Question

Under what conditions current passing through a resistance $R$ can be increased by short-circuiting the battery of emf $E_2$. The internal resistances of the two batteries are $r_1$ and $r_2$ respectively.
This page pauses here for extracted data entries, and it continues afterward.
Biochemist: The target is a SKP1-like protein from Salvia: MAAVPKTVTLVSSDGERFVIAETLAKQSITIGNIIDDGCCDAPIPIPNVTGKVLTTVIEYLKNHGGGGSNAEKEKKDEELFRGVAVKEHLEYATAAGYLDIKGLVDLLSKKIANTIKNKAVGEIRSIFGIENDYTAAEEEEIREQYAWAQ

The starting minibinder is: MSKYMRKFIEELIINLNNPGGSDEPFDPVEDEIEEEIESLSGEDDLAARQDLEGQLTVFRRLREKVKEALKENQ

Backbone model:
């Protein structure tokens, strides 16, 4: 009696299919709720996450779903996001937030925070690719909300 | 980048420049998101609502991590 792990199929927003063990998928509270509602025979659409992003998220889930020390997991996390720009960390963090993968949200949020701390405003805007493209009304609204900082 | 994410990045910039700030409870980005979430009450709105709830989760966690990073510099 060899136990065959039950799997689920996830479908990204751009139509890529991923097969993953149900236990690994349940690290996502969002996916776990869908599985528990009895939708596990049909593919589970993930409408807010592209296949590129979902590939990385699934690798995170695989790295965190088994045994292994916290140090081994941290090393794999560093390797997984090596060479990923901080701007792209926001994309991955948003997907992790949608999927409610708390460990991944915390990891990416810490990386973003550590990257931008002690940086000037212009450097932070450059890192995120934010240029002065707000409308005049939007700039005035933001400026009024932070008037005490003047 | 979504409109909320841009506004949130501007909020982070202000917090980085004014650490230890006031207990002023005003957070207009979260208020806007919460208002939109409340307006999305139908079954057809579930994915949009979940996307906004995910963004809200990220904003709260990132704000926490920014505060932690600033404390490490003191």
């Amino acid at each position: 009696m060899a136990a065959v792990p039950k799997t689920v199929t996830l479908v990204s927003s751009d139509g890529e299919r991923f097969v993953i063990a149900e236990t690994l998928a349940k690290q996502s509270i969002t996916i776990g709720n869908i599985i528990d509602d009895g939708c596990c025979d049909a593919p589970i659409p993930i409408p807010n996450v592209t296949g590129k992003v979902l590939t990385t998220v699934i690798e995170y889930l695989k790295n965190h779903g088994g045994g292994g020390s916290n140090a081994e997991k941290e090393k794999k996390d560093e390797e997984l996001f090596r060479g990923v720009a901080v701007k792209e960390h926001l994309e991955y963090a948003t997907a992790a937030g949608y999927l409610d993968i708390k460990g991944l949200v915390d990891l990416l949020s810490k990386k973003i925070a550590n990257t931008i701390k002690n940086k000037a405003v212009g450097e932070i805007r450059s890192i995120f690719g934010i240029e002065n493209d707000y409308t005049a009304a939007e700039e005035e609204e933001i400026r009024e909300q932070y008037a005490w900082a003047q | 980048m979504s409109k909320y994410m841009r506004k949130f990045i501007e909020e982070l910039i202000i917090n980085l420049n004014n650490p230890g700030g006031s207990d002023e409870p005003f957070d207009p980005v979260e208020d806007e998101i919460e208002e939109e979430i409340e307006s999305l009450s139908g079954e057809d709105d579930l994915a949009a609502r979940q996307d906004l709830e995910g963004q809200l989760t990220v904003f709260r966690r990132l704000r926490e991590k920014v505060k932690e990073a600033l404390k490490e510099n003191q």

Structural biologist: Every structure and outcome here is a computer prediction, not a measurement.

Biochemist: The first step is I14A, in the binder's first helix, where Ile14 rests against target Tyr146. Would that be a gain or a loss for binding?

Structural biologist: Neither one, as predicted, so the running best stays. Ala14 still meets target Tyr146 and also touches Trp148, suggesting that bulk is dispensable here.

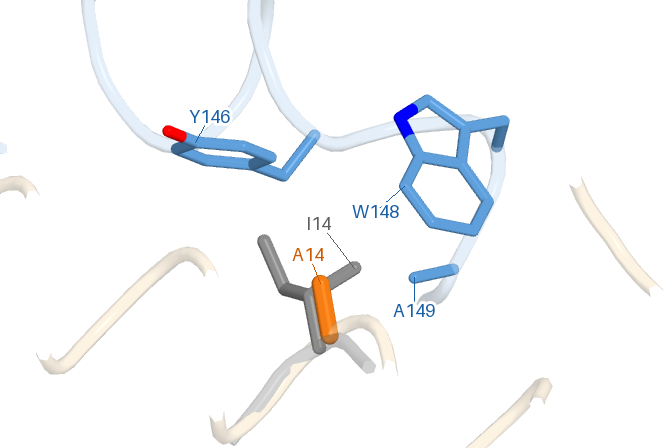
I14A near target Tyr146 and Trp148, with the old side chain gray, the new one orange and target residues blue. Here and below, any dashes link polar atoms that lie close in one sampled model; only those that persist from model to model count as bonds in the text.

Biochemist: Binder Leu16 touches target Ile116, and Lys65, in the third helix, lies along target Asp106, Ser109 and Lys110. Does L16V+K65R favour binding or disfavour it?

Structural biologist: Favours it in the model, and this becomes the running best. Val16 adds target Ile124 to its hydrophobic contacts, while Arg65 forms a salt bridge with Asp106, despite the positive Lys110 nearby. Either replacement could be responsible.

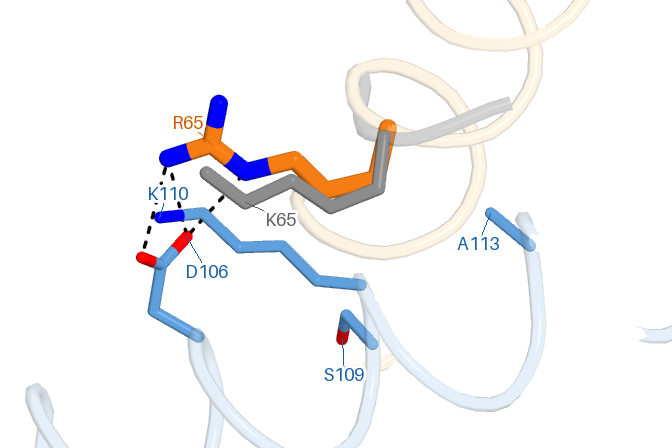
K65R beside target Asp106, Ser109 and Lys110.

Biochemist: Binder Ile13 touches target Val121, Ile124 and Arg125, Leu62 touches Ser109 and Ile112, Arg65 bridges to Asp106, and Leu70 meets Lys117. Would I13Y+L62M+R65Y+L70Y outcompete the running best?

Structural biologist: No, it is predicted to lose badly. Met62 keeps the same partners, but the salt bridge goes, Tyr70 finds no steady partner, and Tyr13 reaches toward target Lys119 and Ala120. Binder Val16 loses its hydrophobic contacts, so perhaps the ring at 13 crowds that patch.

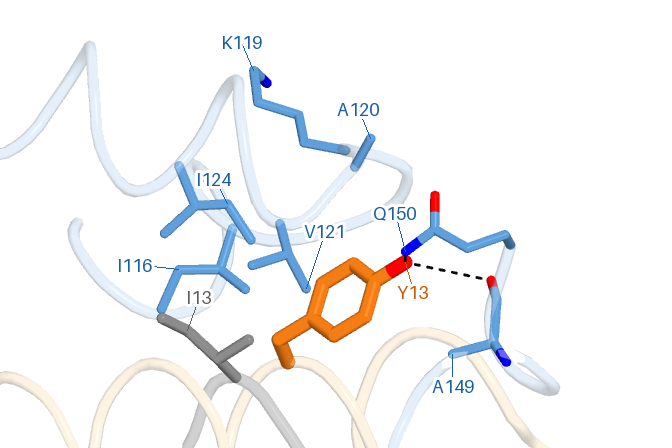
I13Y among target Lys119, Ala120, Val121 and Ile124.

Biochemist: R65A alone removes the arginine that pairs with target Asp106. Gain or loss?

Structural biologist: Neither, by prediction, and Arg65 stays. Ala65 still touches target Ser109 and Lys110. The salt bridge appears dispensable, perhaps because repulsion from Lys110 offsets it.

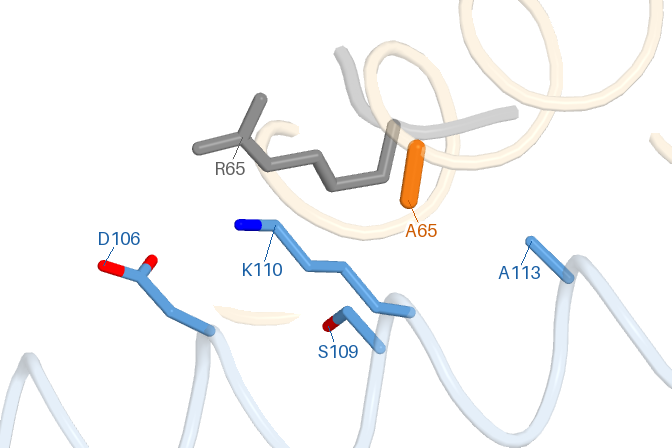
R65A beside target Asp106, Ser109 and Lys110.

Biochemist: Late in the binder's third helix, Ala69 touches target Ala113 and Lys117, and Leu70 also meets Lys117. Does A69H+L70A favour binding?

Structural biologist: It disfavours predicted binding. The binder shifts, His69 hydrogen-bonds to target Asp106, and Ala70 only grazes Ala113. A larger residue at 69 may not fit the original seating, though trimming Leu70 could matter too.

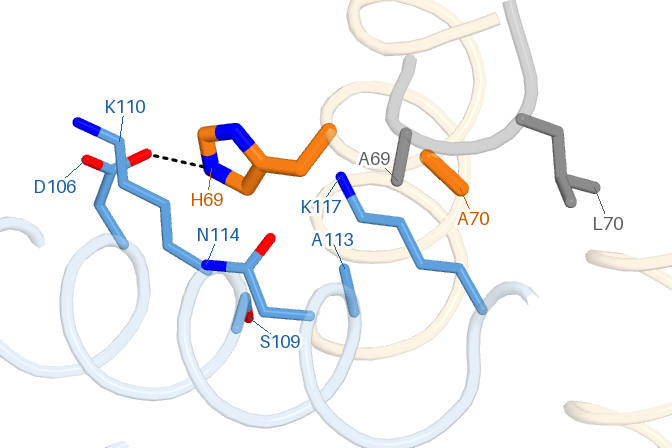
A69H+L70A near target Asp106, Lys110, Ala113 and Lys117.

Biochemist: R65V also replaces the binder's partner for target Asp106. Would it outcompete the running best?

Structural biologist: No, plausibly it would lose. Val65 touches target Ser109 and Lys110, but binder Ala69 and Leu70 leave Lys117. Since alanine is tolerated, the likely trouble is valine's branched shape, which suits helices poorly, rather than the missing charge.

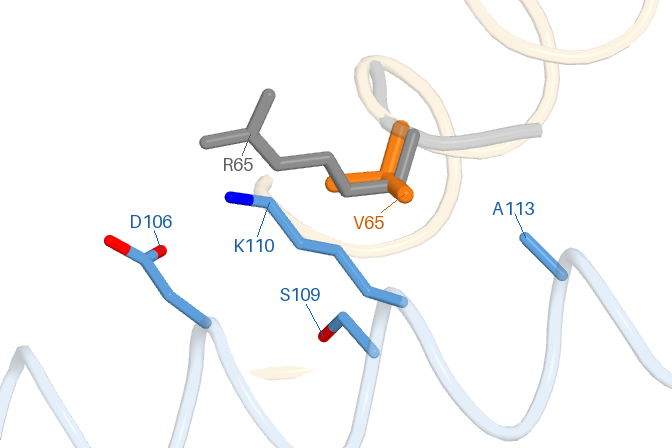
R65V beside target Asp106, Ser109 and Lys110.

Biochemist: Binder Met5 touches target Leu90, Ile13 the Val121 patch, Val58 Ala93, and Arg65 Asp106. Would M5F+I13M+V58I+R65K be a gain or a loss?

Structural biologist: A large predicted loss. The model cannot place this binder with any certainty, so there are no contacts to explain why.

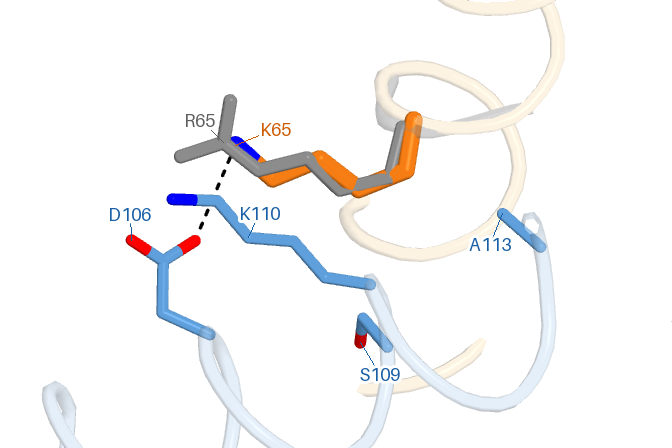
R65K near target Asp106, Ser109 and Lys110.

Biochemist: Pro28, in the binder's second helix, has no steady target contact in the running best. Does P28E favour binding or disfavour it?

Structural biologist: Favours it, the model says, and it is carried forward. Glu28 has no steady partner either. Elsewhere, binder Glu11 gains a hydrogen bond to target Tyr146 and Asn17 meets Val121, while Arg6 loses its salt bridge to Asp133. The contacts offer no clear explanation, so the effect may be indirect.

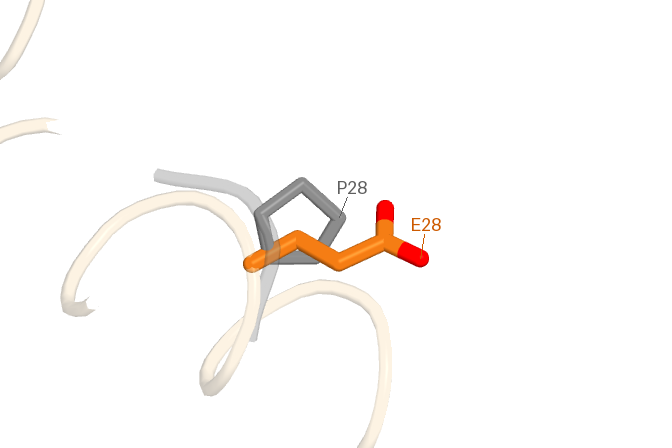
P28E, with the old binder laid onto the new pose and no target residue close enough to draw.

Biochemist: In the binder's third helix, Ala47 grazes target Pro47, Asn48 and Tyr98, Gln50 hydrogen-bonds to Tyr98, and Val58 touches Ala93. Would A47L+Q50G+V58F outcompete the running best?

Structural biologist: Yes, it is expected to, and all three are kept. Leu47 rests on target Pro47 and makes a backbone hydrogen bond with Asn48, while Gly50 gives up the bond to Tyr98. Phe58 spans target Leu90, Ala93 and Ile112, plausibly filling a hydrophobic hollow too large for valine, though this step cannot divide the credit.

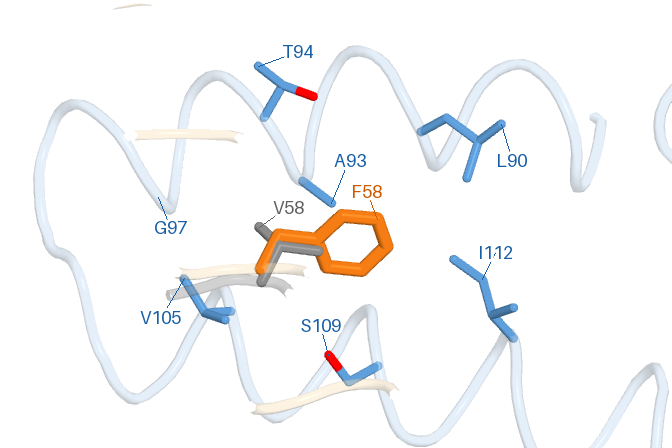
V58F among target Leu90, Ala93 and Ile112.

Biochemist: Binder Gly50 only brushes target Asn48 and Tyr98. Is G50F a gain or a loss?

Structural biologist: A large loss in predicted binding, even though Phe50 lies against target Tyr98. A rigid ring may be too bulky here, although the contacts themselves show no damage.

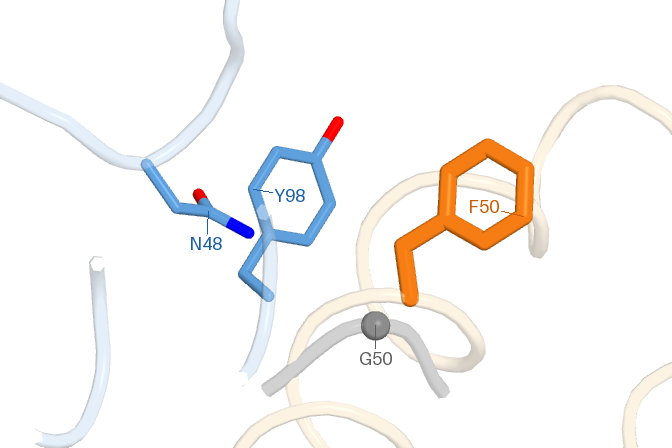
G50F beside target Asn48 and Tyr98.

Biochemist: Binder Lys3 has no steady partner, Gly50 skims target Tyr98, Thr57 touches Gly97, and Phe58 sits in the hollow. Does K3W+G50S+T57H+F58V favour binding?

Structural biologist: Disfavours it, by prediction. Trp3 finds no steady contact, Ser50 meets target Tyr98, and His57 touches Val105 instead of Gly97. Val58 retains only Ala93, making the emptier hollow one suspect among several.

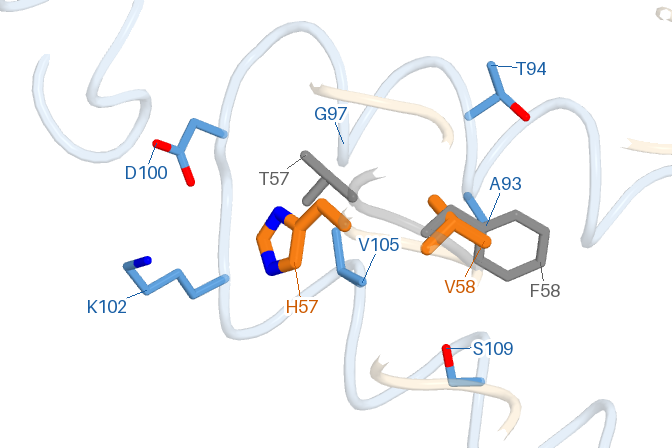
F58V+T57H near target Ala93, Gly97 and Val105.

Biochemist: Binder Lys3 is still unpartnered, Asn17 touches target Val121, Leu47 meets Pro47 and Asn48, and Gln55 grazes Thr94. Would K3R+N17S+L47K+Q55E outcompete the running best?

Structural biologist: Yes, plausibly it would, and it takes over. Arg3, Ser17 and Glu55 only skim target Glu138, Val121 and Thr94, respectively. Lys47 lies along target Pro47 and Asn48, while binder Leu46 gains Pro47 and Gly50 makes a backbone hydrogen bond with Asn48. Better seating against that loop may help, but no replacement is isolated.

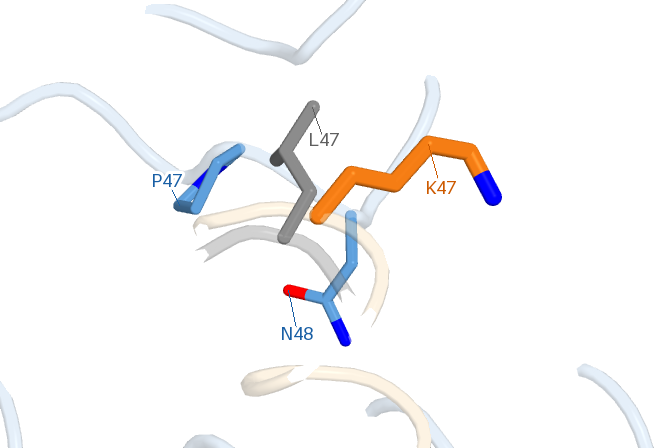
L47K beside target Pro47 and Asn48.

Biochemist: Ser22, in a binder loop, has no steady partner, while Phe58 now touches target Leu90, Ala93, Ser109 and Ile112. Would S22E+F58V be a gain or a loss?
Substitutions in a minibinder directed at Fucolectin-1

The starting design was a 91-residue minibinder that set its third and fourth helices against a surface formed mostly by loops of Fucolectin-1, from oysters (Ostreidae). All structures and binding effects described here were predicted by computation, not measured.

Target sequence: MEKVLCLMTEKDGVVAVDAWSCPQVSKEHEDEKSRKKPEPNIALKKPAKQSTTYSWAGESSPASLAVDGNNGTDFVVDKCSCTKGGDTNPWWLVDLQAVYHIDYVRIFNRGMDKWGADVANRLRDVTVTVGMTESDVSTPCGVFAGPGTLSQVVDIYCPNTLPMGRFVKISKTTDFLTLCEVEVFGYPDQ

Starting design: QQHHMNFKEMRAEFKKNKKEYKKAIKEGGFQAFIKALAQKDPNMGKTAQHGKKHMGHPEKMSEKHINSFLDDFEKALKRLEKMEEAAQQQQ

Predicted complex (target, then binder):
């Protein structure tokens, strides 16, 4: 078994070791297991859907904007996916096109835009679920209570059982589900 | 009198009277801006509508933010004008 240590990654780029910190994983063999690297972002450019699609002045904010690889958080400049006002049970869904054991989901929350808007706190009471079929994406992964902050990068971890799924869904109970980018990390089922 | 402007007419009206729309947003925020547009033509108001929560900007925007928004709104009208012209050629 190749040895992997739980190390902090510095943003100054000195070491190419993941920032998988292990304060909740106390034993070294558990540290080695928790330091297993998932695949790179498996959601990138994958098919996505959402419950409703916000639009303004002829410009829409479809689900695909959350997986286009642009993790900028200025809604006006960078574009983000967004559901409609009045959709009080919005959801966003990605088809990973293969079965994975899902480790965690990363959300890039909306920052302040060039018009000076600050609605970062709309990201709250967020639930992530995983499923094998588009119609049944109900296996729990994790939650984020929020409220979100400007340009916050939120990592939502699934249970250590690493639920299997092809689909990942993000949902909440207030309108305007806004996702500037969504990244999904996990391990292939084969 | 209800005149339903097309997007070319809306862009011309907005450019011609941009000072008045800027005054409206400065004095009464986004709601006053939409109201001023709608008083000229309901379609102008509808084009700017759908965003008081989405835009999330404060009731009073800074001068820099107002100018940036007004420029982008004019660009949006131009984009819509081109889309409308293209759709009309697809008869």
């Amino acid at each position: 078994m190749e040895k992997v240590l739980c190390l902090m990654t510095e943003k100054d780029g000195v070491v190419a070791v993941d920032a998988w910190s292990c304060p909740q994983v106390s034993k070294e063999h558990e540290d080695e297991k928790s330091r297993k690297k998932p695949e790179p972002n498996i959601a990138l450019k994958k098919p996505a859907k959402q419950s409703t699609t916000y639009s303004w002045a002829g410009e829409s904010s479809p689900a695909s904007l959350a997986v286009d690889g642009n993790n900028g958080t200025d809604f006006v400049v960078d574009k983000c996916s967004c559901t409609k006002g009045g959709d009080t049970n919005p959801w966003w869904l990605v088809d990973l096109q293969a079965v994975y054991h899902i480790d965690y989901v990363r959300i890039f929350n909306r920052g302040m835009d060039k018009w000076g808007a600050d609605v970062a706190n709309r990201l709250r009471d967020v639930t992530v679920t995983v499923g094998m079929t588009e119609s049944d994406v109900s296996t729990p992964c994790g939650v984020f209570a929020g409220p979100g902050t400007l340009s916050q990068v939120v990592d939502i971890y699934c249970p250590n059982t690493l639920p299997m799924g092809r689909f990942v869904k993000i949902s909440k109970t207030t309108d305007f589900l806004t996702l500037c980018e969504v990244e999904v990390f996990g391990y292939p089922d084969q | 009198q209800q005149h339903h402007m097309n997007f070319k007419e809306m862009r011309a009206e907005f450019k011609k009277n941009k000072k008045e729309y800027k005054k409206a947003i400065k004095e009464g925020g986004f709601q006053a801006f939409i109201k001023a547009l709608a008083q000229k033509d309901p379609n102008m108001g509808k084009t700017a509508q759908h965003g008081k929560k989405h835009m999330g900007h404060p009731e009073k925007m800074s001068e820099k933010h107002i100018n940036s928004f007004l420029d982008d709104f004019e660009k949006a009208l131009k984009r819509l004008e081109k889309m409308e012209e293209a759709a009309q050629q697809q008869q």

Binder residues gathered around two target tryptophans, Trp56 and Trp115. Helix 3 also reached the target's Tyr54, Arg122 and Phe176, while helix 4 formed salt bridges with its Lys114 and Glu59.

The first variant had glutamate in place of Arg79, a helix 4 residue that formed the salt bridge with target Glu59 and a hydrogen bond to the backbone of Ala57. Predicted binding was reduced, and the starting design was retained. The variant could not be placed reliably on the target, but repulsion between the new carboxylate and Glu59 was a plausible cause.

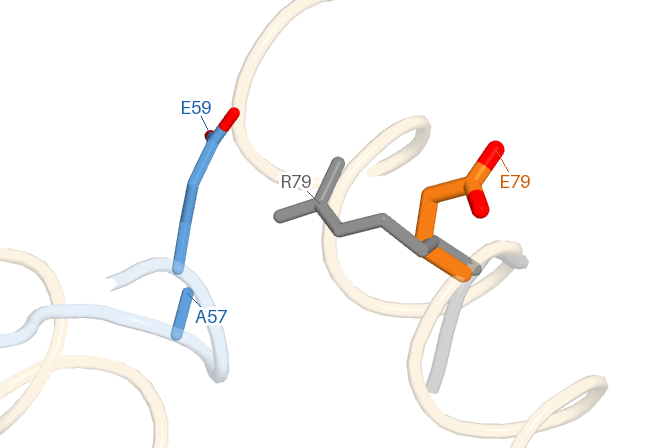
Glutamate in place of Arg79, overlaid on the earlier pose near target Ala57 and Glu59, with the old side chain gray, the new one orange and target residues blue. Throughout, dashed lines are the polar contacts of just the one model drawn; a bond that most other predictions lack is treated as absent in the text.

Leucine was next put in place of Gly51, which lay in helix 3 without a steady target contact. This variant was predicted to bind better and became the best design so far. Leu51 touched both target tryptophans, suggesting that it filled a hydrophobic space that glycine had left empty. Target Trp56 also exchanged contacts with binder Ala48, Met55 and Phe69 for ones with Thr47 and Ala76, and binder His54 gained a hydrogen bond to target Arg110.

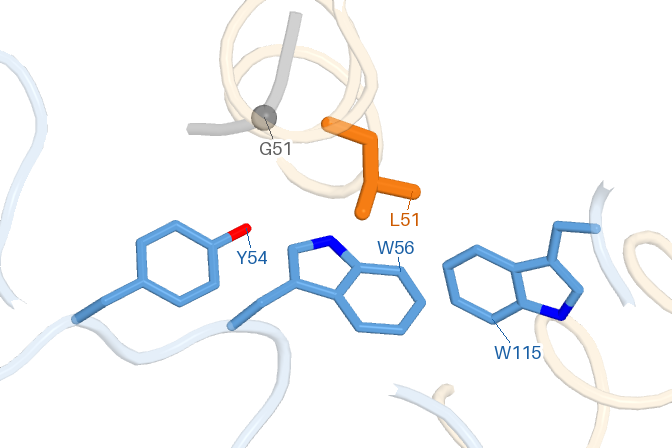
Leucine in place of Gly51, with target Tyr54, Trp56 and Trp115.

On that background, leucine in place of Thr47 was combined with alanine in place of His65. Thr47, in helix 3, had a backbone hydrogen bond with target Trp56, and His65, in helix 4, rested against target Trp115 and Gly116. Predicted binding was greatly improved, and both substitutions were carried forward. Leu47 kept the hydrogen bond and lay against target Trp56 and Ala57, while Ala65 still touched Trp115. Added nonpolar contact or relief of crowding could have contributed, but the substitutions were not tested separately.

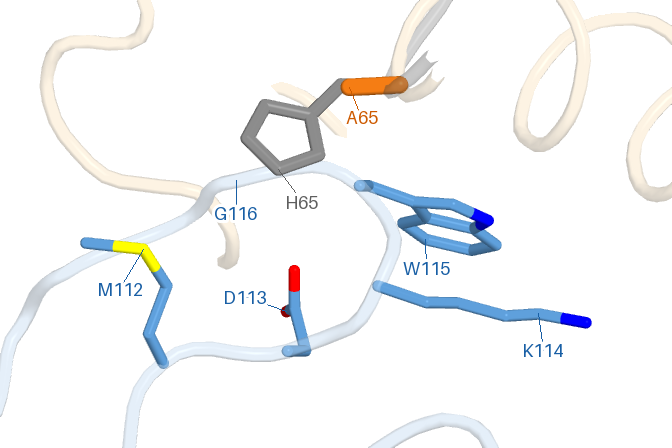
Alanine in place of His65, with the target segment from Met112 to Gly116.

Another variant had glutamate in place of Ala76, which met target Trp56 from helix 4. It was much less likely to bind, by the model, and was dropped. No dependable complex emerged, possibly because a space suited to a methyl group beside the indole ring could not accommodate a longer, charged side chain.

• A. $E_2{r}_1>E_1(R+r_2)$
• B. $E_1{r}_2>E_2(R+r_1)$
• C. $E_2{r}_2<E_1(R+r_2)$
• D. $E_1{r}_1<E_2(R+r_1)$

Answer 1

The correct option is B $E_1{r}_2>E_2(R+r_1)$

From the given diagram, we observe that both cells are in series combination with same polarity. So,

Equivalent emf, $E_{eq}=E_1+E_2$

And equivalent resistance of the circuit will be

$R_{eq}=R+r_1+r_2$

The current through the circuit before the battery of emf $E_2$ is short-circuited is,

$I_1=\frac{E_{eq}}{R_{eq}}=\frac{E_1+E_2}{R+r_1+r_2}$

After short-circuiting the battery of emf $E_2$, current through resistance $R$ would be,

$I_2=\frac{E_1}{R+r_1}$

Now, $I_2>I_1$

$\therefore \frac{E_1}{R+r_1}>\frac{E_1+E_2}{R+r_1+r_2}$

$\Rightarrow E_1{r}_2>E_2(R+r_1)$

Hence, the correct answer is option $\left(b\right)$.